I would be very cautious in advocating an approach that leaves a client with this kind of exposure. If a client were to suffer a health event or injury in any of the scenarios above (and we’re talking about a 10-15 year period which will undoubtedly include some of the most high risk years), I can almost guarantee that they’ll be wanting to hold the cover for longer than originally planned – and by that time it will be too late.
A good article covering some very good points, it reminds me of the days many many years ago when Tern insurance actually came into vogue, the catch cry was Buy term and Invest the rest! But in reallity human nature being what it is very few people had the discipline to invest the rest it was spent
Well James I like some of what you say but, I have seen 35 years in this industry, Level is not worth the paper it is written on, same as Zurich’s agreed IP. Level premiums, commissions and the like all have no place in this industry. A 25 year old woman is very different to a 35 year old woman, definitions for example, babies, family history, and then new products, Well new definitions with another provider, the industry or Trowbridge (an educated derelict) call this CHURNING huh, yes but better still is the Government forgetting it cant price fix its against the LAW, oh humm well restrict trade for a better word thats it restrict trade and competition that what the current investigation into the RISK industry Is, profit trade restriction and corporate manipulation all designed by people with a financial interest.
You could still apply for Level premiums (at the younger age) & then upgrade with the same insurer to the more suitable occupation rating & still save as over the longer term as the entry age was lower at the start date.
James, my financial planning practice reviews ALL clients on a annual basis. Change of Occupation is one of our primary questions. A favourable change in occupation rating has resulted in premium reductions by lodging a “Change of Occupation” request to the insurer, particularly for Income Protection and therefore I do not see Career Progression a issue; Unless the client is not having their insurances reviewed? .
Policy Terms, ensure you consider as part of your recommendation that the insurer’s policy has automatic upgrades added to their policy.
Utility of Money, taking out level premiums is a risk free investment. You need to consider the investment risk, can you guarantee the return on investment to offset the difference in the cost of premiums.
A client’s budget is taken into account when providing advice and as such, affordability forms part of any advice.
Agreed.
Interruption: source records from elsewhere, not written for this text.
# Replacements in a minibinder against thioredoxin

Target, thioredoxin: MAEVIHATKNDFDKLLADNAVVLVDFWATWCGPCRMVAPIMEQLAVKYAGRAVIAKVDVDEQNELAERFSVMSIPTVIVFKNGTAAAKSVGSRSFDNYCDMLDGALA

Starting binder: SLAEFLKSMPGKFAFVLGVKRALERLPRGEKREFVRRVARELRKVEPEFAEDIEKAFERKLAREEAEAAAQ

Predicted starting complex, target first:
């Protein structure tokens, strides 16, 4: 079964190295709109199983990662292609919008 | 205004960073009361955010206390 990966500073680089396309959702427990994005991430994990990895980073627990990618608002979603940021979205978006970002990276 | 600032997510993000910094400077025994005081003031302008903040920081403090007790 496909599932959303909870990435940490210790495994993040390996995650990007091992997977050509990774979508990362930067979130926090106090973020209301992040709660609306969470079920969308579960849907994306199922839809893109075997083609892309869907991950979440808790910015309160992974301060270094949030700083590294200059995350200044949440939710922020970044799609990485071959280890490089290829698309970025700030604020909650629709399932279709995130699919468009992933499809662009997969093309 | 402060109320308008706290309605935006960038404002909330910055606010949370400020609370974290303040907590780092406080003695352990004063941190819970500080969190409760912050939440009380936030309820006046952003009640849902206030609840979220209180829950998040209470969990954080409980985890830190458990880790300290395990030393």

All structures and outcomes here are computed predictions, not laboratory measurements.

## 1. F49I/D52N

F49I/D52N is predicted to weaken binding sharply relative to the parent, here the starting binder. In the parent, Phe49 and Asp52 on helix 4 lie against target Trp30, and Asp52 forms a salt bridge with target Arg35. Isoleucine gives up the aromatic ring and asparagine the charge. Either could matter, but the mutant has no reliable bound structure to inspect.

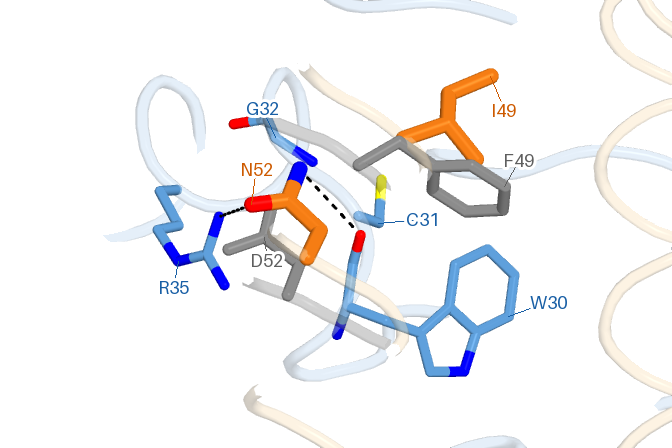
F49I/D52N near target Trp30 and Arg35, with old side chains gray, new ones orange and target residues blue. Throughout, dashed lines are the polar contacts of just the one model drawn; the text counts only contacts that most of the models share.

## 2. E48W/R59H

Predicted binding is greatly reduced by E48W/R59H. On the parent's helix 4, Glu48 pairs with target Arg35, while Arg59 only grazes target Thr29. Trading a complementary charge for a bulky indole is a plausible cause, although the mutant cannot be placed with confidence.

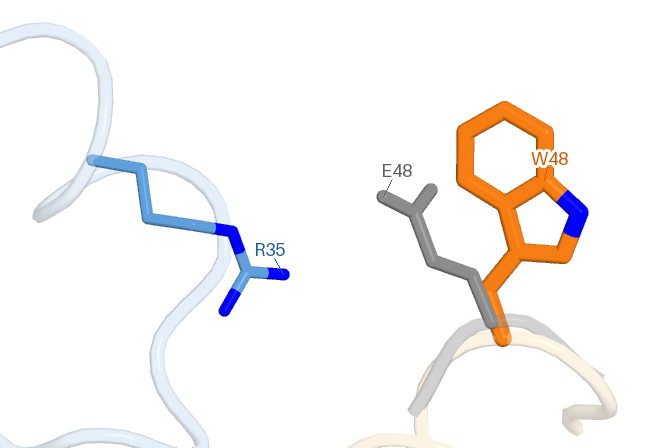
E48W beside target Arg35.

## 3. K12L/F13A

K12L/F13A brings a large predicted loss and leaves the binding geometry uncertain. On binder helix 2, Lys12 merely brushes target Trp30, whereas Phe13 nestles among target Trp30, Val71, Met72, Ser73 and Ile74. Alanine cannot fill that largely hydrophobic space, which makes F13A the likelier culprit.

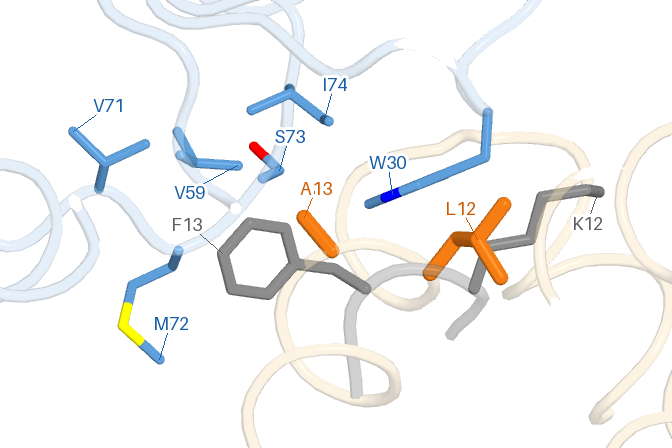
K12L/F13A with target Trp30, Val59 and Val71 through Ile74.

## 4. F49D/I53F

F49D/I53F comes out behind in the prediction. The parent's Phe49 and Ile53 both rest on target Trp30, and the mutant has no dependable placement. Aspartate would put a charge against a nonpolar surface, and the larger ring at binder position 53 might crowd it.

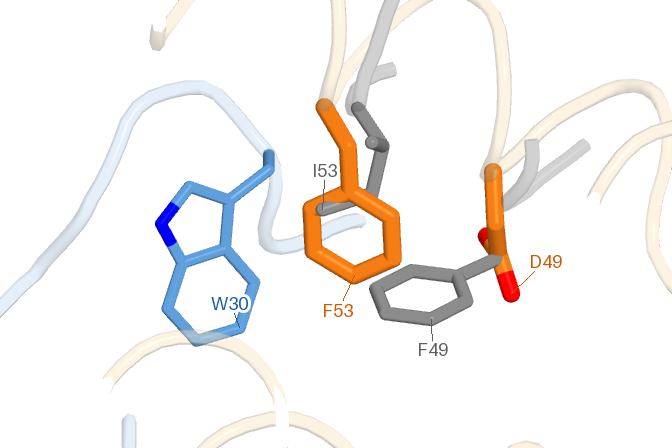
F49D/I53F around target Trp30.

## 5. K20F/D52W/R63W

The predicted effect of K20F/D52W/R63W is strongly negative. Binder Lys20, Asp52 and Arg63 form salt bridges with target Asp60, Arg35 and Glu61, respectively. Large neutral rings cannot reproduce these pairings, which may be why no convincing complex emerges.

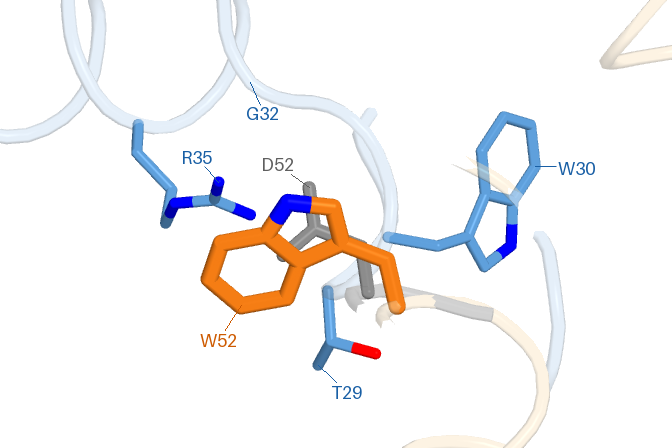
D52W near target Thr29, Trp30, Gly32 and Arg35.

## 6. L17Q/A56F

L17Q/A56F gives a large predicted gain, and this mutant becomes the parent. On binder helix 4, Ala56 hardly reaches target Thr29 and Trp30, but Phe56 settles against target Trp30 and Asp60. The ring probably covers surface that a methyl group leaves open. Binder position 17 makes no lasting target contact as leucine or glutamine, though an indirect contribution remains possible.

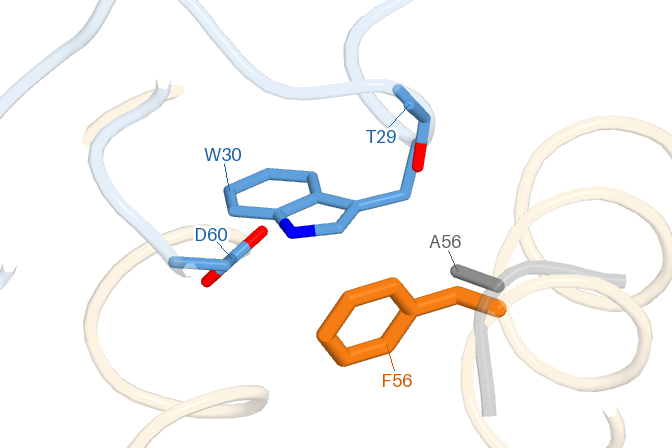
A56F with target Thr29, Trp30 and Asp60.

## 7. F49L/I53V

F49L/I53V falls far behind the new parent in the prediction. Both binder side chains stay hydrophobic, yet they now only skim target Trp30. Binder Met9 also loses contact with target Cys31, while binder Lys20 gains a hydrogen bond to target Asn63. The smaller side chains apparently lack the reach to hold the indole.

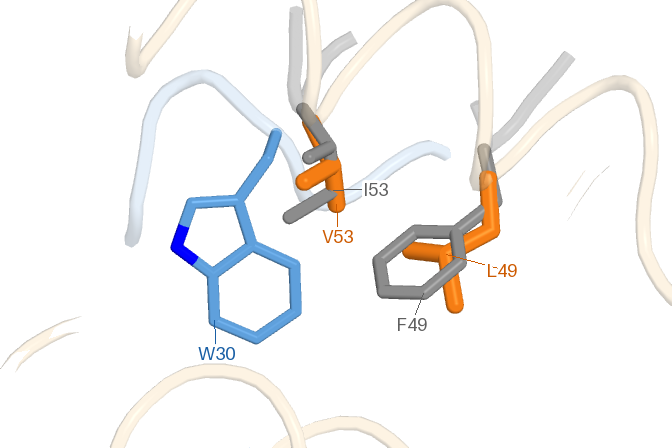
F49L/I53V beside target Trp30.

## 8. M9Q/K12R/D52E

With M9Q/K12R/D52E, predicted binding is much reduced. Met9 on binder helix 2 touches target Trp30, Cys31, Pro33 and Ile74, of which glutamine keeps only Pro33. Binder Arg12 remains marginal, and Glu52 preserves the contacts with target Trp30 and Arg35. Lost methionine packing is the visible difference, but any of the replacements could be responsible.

But that means the argument of the vociferous becomes dubious…..
You could have applied for an occupation rating review with your original provider which does not require any re-writing of cover (including full underwriting). If your occupation rating was to improve, your premiums would also reduce irrelevant of a stepped or level premium …
Misleading article to not indicate that you can have your occupation rating reviewed and improved with your existing provider.